At the end of the day, there probably are some people who only voted for me because of the Post Office, but if I had to rely on that I would have lost or it would have been closer. The reason I was the top vote getter was because we built a really good committed team of volunteers, we worked very hard. With David, I walked every neighborhood in Maplewood, and connected with a lot of people in town who felt disconnected from local government. We got a lot of unlikely voters because they were excited by my campaign. It was not any one factor. The SOMEA endorsement was helpful. But ultimately endorsements and support shines a spotlight and makes people read more and learn more. It doesn’t swing the vote. Most people aren’t one issue voters.

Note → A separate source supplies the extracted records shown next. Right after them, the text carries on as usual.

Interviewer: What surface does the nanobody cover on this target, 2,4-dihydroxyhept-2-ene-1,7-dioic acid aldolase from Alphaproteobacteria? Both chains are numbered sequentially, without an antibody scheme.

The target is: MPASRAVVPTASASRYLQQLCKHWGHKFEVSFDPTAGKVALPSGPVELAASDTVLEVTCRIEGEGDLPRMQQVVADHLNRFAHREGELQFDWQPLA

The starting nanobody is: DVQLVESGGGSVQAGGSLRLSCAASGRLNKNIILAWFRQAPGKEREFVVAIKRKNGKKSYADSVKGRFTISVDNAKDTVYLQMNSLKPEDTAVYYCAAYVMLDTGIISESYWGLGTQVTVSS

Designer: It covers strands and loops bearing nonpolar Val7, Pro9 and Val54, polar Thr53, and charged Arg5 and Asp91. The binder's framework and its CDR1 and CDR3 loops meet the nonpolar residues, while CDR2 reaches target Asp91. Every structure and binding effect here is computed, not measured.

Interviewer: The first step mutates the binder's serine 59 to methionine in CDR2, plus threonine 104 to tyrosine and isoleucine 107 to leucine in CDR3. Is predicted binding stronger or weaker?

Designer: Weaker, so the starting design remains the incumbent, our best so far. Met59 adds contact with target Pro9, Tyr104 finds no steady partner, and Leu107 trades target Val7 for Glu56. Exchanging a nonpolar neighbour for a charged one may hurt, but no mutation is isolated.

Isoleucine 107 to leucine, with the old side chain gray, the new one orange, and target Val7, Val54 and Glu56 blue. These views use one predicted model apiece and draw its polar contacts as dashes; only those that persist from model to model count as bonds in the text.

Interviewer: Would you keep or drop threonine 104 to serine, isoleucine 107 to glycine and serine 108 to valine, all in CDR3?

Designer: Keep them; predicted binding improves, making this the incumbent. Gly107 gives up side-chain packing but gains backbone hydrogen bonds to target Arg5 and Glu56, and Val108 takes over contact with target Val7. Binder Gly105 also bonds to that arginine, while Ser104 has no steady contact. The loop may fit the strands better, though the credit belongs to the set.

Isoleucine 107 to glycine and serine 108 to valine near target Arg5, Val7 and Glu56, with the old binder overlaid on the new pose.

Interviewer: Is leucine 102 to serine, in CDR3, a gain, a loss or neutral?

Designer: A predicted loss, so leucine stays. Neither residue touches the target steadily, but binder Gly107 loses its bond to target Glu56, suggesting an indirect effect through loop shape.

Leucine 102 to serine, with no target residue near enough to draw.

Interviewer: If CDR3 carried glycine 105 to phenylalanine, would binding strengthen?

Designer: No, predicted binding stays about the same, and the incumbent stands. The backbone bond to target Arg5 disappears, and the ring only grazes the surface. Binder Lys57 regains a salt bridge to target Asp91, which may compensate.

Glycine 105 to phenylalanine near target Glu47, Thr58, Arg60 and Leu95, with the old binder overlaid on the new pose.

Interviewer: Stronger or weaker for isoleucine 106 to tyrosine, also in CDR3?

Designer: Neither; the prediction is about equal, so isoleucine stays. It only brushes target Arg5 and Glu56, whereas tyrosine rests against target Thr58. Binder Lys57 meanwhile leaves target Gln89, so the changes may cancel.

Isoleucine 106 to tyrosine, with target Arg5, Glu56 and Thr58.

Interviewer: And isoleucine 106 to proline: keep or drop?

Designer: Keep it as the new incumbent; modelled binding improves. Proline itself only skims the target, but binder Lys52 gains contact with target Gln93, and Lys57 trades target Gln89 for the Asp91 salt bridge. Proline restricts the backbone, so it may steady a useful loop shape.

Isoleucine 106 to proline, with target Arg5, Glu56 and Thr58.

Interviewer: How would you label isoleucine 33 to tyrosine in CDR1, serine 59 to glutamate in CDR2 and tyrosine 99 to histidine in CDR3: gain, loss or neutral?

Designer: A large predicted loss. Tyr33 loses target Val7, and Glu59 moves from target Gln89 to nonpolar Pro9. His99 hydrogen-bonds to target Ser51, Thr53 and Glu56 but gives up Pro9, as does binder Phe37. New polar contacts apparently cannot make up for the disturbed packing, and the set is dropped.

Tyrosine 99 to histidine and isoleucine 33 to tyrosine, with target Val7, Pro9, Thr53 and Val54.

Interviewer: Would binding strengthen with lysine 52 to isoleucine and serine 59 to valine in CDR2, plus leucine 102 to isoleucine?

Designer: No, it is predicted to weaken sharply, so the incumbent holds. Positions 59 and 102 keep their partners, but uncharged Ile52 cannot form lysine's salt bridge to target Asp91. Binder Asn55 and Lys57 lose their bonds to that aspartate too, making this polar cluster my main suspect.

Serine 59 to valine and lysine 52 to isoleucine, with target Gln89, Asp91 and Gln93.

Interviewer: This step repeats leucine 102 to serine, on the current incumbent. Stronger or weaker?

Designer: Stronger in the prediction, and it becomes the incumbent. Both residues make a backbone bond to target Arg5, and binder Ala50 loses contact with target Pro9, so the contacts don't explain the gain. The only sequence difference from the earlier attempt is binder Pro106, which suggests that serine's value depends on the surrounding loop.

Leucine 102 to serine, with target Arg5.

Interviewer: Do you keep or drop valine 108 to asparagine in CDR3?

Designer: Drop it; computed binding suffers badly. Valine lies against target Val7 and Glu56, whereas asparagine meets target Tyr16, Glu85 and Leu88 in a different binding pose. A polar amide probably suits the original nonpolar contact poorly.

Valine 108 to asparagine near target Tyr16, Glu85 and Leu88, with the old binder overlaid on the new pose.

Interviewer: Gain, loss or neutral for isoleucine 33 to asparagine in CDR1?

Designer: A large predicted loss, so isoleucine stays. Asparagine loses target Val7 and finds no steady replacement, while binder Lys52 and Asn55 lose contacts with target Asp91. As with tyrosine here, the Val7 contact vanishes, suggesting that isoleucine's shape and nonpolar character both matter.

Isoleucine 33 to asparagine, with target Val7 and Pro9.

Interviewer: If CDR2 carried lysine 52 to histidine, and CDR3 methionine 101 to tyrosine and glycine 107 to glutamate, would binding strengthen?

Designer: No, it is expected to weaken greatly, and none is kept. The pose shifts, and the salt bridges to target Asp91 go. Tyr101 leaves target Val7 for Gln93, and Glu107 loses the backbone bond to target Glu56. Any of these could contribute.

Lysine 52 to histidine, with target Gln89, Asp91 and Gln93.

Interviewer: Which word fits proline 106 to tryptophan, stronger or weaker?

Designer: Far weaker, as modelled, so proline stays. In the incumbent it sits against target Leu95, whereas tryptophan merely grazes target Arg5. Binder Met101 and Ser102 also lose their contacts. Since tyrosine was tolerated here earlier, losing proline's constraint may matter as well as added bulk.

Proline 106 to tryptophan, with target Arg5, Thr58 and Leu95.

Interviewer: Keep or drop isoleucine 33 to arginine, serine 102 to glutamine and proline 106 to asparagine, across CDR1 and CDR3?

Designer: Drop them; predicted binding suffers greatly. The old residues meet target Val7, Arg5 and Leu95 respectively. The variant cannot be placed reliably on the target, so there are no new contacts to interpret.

It’s not clear that Post Office will even be an issue in the fall campaign.
VG: Do you think your stance about PILOTs [tax breaks granted to developers] related to future developments was also important?
GL: Yes, the PILOTS and generally being more responsible in giving tax breaks to developers and talking about the process. There was not just dissatisfaction with the results of the Post House, but the processes themselves. There were significant improvements between the Station House process and Post Office process, but there still is a lot of room for improvement. Whether or not people thought their vote on June 2 could impact the Post Office proposal, I felt they wanted my ideas going forward about future development processes and decisions.
Another thing I would mention, there seems to be some rumbling in the community that the Maplewood Democratic Committee is fractured or divided. That is not the case. Jerry Ryan has been nothing but helpful and supportive since election night. We’ve gotten together and had good dialogues, exchanged emails. We had dinner together with our wives and Jerry offered “anything I can help with.” [Mayor] Vic [DeLuca] has also reached out; we’ve met a few times. He’s offered his experience and guidance. He walked both Nancy and me through the different subcommittees and boards TC members serve on, and also provided budget review and development updates.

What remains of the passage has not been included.